Как он понял из сбивчивого рассказа Эффи, публичные консерваторы, ратующие за семейные ценности, верность и святость брака один раз и на всю жизнь, за ширмой домашних стен далеки от своих высказываний. Да что там, они в соседних галактиках. А самому Хеймитчу казалось, что он со всем своим опытом и с треском развалившимся браком за плечами, совершенно невинен.

На утро, страдающая похмельем гостья, немного помятая и взъерошенная, кивнула хозяину дивана, скорее извиняясь, чем приветствуя. Сокращая запасы бутилированной воды и кофе на кухне, решительно требовала, чтобы Хеймитч всё забыл, не придавал значения, да и вообще ему все приснилось. Ожидаемо вызвала такси и уехала.

***

— А ты, значит, не забыл?

— А ты что хотела? — Эбернети в ответ жмет плечами, как будто подросток, пойманный с поличным за чём-то нехорошем. В глазах ни капли сожаления.

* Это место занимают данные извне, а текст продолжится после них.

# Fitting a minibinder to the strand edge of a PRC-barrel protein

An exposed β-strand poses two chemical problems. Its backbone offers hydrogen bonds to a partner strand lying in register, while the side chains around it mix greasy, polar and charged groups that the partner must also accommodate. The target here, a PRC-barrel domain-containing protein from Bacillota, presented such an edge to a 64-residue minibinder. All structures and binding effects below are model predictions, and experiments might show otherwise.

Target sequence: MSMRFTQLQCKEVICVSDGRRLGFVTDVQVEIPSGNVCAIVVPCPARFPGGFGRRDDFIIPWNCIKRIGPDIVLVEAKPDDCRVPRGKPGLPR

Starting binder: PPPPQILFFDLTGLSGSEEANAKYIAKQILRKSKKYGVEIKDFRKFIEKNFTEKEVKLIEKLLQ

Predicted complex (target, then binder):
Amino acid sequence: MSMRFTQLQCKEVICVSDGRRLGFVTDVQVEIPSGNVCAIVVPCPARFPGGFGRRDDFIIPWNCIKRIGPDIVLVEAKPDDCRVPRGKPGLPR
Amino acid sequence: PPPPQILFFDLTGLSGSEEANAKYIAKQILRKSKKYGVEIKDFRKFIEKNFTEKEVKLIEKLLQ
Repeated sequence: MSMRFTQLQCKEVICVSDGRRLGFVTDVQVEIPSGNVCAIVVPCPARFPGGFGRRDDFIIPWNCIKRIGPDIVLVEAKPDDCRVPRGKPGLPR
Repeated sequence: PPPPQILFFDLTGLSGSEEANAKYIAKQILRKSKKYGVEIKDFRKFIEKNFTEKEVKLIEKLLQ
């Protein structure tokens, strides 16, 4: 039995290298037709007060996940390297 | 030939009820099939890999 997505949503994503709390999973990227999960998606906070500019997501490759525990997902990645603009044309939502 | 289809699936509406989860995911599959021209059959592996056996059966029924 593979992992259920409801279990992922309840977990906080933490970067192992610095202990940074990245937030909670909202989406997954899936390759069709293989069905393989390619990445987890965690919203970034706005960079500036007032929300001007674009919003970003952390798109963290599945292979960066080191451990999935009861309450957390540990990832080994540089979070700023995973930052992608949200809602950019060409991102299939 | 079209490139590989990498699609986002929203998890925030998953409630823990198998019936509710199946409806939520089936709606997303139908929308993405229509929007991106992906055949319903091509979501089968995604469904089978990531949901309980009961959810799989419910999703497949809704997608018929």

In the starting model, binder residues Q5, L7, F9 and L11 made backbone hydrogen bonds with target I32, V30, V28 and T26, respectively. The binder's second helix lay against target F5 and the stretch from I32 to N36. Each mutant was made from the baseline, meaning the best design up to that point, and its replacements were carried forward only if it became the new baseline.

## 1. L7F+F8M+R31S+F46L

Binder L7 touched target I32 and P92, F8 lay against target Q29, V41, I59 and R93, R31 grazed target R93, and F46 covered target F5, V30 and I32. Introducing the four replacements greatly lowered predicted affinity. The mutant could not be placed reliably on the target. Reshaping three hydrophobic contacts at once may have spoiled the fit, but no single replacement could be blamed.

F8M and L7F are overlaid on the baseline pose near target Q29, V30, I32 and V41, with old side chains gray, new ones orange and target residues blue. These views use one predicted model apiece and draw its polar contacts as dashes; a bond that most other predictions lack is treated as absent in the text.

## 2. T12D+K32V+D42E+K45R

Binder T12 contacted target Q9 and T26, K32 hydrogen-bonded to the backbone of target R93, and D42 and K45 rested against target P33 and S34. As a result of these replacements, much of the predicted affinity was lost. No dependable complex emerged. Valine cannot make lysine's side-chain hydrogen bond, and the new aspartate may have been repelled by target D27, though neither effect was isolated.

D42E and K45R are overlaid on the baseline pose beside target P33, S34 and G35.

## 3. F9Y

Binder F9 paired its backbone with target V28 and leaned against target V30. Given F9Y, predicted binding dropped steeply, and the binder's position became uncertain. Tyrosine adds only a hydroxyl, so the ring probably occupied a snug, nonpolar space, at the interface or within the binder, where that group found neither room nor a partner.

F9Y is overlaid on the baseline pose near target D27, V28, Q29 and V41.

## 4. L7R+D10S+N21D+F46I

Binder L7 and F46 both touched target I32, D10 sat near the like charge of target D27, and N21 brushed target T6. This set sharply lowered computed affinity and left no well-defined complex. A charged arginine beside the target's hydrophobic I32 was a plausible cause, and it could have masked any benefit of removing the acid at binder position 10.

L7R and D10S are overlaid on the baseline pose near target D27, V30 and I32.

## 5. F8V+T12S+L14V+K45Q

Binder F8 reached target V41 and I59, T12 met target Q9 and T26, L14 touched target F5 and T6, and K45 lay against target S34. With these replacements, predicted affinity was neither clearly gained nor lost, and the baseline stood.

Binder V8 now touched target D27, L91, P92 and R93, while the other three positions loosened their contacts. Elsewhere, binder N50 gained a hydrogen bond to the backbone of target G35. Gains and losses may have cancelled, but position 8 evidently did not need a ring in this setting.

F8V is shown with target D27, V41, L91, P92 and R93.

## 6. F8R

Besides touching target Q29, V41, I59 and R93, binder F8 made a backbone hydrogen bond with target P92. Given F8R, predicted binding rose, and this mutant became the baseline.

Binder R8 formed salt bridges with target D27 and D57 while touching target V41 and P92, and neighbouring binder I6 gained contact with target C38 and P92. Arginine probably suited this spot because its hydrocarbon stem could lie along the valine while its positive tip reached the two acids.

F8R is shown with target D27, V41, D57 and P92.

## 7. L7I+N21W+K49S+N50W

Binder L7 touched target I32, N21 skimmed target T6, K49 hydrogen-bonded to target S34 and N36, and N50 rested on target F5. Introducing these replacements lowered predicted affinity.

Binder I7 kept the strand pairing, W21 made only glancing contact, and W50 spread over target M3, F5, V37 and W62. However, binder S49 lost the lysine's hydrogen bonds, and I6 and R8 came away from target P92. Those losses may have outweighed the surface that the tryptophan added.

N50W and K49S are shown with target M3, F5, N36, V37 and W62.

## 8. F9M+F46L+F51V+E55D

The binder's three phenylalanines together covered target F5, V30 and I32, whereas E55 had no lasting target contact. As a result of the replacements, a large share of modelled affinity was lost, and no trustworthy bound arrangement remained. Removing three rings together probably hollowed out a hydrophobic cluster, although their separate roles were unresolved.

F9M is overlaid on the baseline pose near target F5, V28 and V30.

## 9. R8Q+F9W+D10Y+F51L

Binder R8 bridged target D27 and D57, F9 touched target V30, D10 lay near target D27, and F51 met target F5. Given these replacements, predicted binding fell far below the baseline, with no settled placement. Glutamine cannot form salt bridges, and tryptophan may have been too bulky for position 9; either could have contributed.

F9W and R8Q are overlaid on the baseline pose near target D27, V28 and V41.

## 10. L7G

— Ну так и жёг бы его дом! — вскидывается Эффи. Ей не нужно много времени, чтобы вспомнить и наручники, тянущие руки, делающие беспомощной, и очередь к себе, и сплетающиеся в немыслимый Лаокоон тела. Только в этом клубке отбивалась, требовала и умоляла только она. Достаточно скоро они с мужем поменялись ролями. Улучив момент, Эффи зашла на кухню и вооружилась ножом, которым повар лихо делил куриные тушки на порционные куски. Как оказалось, мужчины очень дорожат своим достоинством — тем, что ниже пояса. Особенно, если больше никакого у них нет. Ей обещали звезды, небо и более материальные блага, лишь бы… только бы…

А потом ощущение победы и адреналина схлынуло так же резко и появилось раздавленное состояние. В красках всплыло в памяти пережитое унижение пополам со злостью, когда хочется наждаком снять кожу, а в голове пройтись миксером, лишь бы только не воспринимать произошедшее, раз забыть не получается.

Она и к Эбернети то пришла, потому что точно знала, что у него ей ничего не грозит. Ну кроме очередной пассии, которые после Мейсили сменяли друг друга настолько стремительно, что даже будь у Тринкет желание, она бы не смогла их упомнить.